Secara hukum, larangan ini tertuang dalam Undang-Undang Nomor 32 Tahun 2009 tentang Perlindungan dan Pengelolaan Lingkungan Hidup serta Undang-Undang Nomor 41 Tahun 1999 tentang Kehutanan. Bagi pelaku yang terbukti sengaja membakar hutan atau lahan, ancaman hukumannya sangat berat:
- Berdasarkan Pasal 108 UU No. 32/2009: Pidana penjara paling singkat 3 tahun dan paling lama 10 tahun, serta denda minimal Rp 3 miliar hingga maksimal Rp 10 miliar.
- Berdasarkan Pasal 78 UU No. 41/1999: Pidana penjara hingga 15 tahun dan denda mencapai Rp 5 miliar.
Pemerintah Kabupaten Sukabumi mengajak seluruh elemen masyarakat untuk turut menjaga kawasan hutan dan lahan, serta tidak melakukan pembakaran dengan alasan apa pun.

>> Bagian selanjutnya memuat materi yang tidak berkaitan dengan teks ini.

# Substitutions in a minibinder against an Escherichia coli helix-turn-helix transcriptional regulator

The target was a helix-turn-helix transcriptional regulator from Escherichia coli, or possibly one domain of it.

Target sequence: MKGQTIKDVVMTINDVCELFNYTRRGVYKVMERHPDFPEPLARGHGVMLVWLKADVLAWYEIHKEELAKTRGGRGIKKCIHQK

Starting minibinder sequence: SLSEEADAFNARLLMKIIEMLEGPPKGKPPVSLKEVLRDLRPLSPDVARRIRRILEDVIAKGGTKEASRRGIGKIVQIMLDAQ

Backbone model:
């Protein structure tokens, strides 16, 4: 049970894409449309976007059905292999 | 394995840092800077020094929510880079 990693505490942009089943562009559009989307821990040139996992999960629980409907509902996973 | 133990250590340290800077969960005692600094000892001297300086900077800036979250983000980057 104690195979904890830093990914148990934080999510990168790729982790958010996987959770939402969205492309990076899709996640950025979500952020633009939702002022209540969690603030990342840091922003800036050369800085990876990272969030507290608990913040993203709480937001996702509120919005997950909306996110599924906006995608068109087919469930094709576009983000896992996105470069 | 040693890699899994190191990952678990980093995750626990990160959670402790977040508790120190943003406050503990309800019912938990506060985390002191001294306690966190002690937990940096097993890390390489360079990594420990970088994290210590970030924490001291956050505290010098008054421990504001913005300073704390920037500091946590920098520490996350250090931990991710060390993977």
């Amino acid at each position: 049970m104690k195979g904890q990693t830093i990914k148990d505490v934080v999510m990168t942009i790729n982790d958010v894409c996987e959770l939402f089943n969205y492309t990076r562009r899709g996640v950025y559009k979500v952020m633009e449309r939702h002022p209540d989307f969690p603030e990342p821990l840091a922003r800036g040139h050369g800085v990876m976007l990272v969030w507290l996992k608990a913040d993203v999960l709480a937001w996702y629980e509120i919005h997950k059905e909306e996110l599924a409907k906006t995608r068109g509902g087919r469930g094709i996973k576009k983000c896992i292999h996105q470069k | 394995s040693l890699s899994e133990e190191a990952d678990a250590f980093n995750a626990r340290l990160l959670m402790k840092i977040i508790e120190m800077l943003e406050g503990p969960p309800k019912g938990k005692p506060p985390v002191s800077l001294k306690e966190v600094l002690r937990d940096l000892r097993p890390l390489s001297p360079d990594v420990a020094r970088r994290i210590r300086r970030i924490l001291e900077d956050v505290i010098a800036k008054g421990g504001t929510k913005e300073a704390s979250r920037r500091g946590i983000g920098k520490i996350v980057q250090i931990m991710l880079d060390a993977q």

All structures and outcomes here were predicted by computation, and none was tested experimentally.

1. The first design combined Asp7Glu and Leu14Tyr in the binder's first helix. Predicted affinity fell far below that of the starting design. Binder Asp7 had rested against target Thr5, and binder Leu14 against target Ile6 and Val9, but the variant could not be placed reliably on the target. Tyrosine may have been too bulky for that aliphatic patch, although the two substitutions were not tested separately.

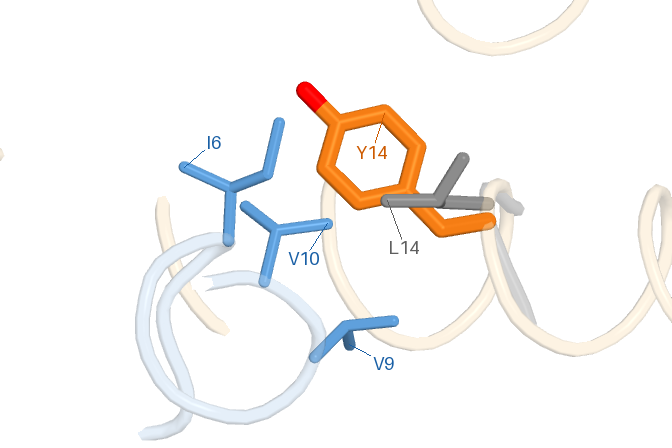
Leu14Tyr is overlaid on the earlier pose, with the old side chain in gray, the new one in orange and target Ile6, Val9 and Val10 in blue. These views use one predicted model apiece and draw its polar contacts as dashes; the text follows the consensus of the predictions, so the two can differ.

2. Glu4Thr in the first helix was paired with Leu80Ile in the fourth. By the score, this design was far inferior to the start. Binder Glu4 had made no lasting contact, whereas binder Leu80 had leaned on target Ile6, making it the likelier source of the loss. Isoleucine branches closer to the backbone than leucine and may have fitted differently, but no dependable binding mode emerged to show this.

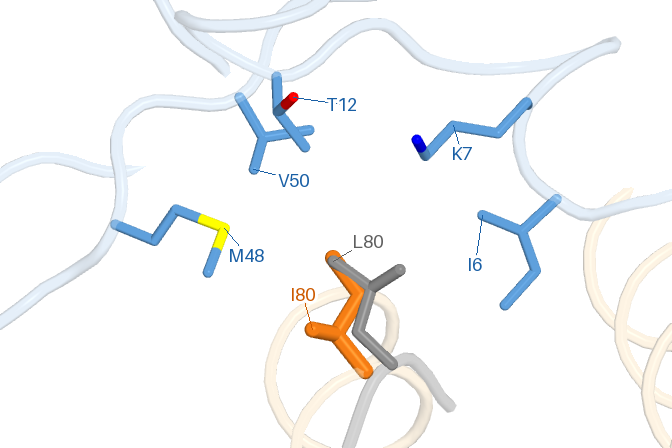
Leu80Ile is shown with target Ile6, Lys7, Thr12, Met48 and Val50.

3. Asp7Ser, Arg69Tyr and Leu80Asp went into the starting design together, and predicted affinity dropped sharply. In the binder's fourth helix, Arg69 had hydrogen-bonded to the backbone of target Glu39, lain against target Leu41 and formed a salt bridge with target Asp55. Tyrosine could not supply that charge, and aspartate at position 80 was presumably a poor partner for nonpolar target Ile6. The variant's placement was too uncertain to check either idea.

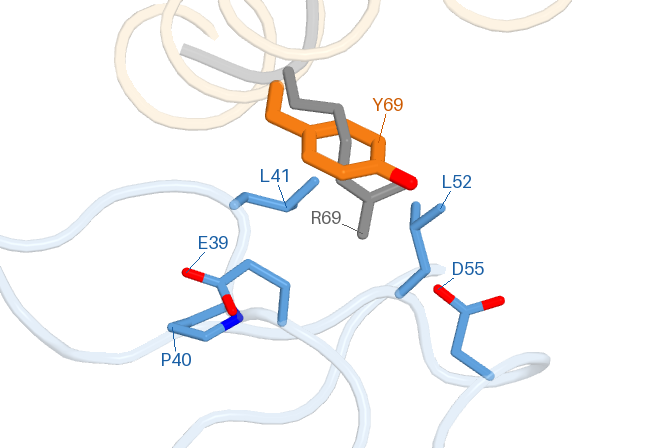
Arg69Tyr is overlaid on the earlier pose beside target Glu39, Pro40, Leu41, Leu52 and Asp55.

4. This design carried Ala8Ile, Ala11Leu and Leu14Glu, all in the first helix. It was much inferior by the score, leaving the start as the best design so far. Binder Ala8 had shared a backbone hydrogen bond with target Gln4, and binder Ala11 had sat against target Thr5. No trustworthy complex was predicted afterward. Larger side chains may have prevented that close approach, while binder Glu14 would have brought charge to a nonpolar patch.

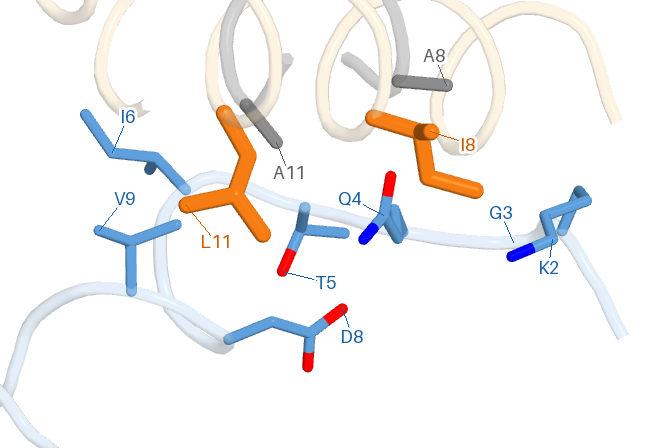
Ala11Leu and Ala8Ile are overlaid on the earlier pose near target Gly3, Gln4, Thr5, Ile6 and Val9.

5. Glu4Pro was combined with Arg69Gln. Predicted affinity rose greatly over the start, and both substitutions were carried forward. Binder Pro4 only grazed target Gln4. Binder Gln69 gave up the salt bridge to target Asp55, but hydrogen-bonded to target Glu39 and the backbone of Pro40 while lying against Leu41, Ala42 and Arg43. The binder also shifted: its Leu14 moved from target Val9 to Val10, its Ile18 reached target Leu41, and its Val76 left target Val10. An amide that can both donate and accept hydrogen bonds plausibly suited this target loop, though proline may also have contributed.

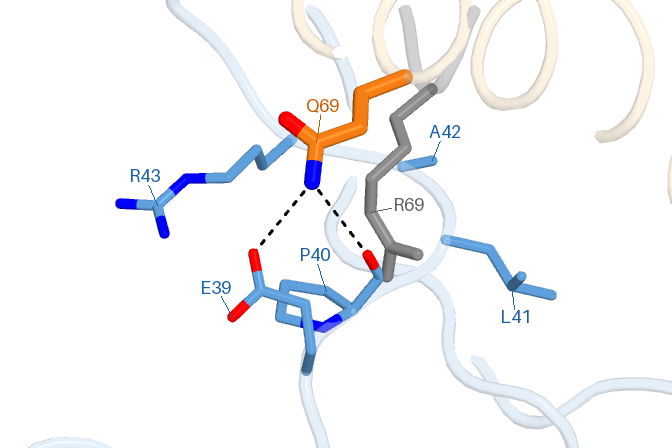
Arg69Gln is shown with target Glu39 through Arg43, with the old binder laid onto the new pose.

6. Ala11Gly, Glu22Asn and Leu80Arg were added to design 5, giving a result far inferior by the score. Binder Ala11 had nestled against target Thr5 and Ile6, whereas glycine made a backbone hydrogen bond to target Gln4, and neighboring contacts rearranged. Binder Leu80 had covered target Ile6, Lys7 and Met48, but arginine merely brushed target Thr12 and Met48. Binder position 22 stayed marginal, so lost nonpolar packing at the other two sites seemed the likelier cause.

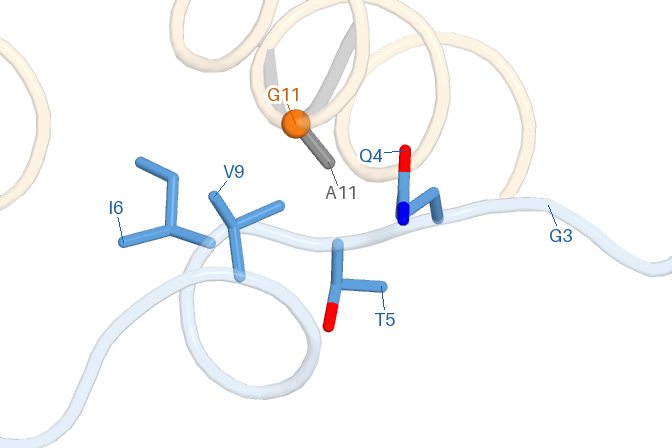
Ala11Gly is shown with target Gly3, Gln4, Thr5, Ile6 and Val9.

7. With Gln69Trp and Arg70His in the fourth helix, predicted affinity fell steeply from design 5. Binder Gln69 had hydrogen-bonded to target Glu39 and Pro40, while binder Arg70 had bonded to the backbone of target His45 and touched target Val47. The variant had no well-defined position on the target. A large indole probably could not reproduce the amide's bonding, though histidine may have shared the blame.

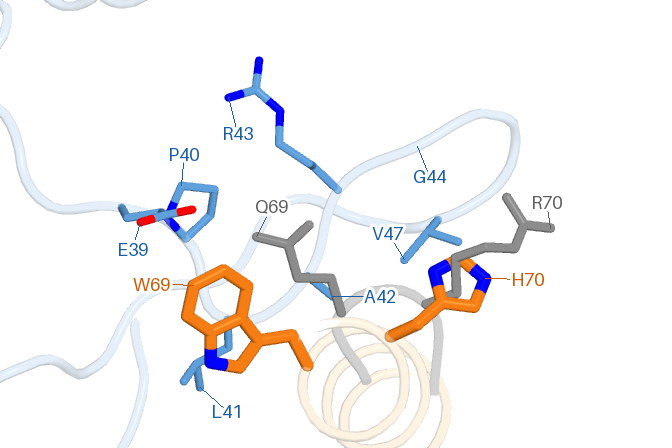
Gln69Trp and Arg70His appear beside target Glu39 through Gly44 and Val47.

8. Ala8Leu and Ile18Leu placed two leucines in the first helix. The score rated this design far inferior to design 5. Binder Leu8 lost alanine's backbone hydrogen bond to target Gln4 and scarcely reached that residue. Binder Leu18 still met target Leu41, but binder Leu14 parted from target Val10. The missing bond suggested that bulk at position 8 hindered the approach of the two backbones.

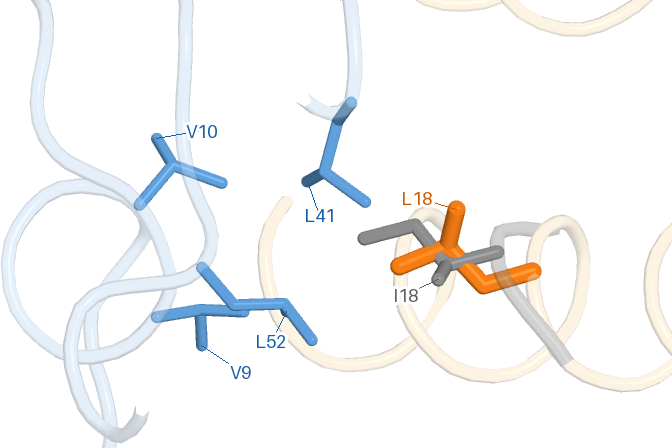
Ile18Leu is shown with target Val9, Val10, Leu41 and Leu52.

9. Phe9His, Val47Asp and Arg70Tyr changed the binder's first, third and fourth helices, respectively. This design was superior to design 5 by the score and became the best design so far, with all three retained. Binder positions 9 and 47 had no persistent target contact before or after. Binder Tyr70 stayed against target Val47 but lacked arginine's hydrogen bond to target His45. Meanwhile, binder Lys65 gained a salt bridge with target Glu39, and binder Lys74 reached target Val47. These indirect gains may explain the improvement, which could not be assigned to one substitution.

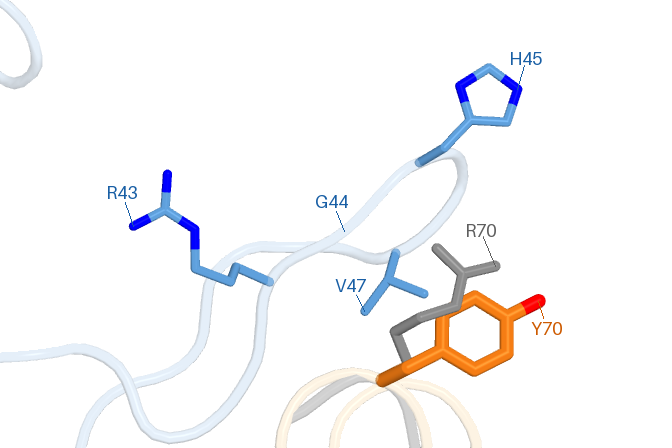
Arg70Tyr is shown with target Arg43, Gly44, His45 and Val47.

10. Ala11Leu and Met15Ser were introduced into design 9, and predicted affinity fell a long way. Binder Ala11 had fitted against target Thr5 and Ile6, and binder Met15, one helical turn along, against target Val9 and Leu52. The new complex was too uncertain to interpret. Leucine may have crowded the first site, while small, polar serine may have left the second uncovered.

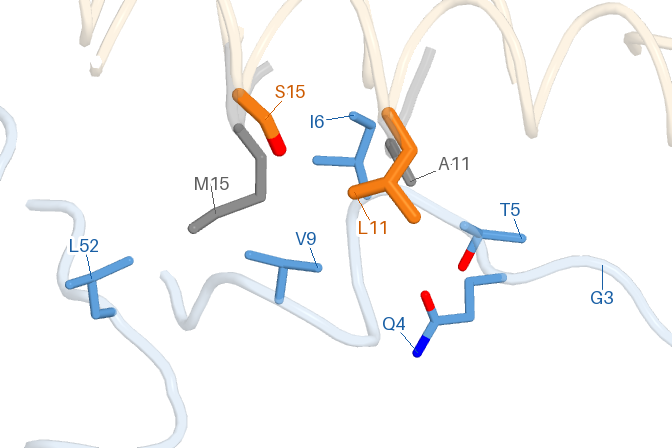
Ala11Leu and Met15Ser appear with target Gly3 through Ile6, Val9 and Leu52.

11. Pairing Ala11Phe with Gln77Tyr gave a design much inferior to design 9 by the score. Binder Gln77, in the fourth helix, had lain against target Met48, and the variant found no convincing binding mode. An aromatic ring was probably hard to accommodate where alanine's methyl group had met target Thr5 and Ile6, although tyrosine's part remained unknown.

Jika menemukan titik api atau aktivitas pembakaran, masyarakat diminta segera melapor melalui layanan WhatsApp yang telah disiapkan agar dapat ditangani dengan cepat.
“Jangan bakar hutan dan lahan, demi lingkungan, kesehatan, dan masa depan kita bersama,” tegas imbauan tersebut.
Langkah ini diambil sebagai upaya nyata menjaga kelestarian hutan sebagai paru-paru daerah, mewujudkan Sukabumi yang aman dari bencana kebakaran, serta mewujudkan visi daerah yang maju, sejahtera, dan berkelanjutan.